For rendering, use runtime.alpha() to interpolate between the previous and current simulation state:

let alpha = runtime.alpha();
if let Some(t) = runtime.snapshots().interpolated(node_id, alpha) {
    // use t as the render transform instead of the scene node transform
}

alpha is in [0.0, 1.0]: the fractional position between the last completed step and the next. This eliminates the jitter that appears when frame rate and step rate are out of phase. When no fixed timestep is configured, alpha() returns 1.0.

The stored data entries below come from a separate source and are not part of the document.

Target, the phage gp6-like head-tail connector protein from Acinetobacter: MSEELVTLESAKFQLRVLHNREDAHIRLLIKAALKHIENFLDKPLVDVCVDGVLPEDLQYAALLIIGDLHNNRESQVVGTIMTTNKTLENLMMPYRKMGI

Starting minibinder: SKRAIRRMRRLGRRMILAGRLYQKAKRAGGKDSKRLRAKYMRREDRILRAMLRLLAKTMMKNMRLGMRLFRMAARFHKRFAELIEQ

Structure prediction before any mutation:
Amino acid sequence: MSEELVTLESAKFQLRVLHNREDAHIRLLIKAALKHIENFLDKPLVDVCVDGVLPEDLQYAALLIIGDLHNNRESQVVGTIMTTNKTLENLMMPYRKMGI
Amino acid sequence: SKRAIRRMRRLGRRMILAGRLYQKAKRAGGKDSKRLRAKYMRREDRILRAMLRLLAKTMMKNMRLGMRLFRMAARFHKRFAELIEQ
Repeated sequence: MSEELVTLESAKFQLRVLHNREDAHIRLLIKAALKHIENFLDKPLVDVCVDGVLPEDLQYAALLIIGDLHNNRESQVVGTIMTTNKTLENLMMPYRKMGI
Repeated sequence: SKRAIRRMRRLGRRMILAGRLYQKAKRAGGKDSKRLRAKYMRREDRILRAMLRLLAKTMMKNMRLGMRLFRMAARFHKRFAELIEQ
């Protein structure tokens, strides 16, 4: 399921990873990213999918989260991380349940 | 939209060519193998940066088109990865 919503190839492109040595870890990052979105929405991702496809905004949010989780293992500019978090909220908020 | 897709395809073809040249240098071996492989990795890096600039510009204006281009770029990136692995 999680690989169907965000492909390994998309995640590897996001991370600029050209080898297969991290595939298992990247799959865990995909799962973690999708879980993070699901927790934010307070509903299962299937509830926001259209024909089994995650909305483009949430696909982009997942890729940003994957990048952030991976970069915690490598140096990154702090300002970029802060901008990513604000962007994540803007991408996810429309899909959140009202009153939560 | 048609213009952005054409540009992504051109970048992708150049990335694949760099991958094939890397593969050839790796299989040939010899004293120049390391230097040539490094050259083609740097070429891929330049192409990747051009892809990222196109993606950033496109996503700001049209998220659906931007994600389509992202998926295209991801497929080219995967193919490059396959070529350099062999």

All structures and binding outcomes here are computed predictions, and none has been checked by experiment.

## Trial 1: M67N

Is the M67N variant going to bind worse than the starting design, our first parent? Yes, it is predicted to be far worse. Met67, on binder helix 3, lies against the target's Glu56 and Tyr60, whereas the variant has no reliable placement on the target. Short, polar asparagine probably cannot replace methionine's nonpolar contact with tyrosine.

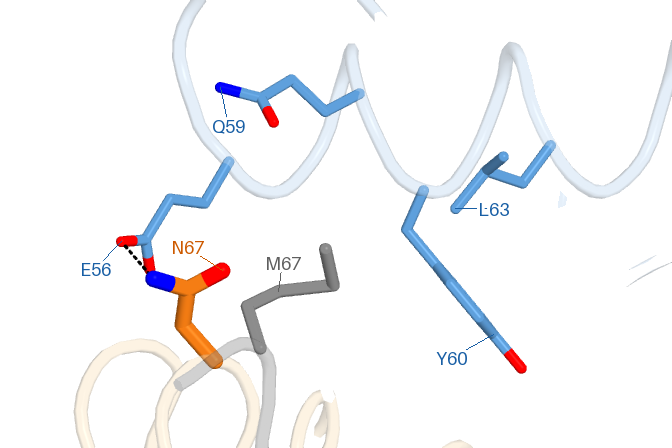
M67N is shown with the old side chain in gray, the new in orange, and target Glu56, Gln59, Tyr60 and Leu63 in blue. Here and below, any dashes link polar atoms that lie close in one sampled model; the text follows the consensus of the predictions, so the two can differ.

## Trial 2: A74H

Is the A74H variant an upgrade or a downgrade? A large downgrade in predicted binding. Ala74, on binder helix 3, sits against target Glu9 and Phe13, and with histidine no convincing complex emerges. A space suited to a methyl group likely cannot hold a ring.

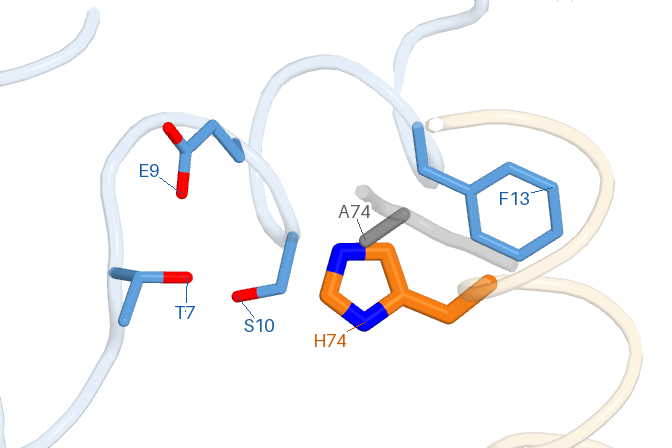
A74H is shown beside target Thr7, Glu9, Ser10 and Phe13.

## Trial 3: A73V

§File layout for new plugins

New plugins live in a subdirectory under src/runtime/plugins/, not as a single file. The [super::plugins::skeleton_plugin] module is the reference template:

plugins/
  my_plugin/
    mod.rs        -- re-exports the public surface
    plugin.rs     -- the RuntimePlugin impl
    <feature>.rs  -- substrate types, math, helpers, internal state

Using a subdirectory from the start avoids a rename-and-rewire when the plugin grows. Re-export all public types from mod.rs and add the module to src/runtime/plugins/mod.rs.

§Minimal plugin example

A plugin that counts frames and logs every 60 steps:

use viewport_lib::runtime::{RuntimePlugin, RuntimeStepContext, ViewportRuntime};
use viewport_lib::runtime::plugin::phase;

struct FrameCounter {
    count: u64,
}

impl FrameCounter {
    fn new() -> Self {
        Self { count: 0 }
    }
}

impl RuntimePlugin for FrameCounter {
    fn priority(&self) -> i32 {
        phase::PREPARE
    }

    fn step(&mut self, _ctx: &mut RuntimeStepContext<'_>) {
        self.count += 1;
        if self.count % 60 == 0 {
            println!("frame {}", self.count);
        }
    }
}

// Registration:
let mut runtime = ViewportRuntime::new()
    .with_plugin(FrameCounter::new());

This plugin runs once per frame at the Prepare phase. It owns its state as a struct field. To share state with another plugin, insert it into ctx.resources instead of keeping it in the struct.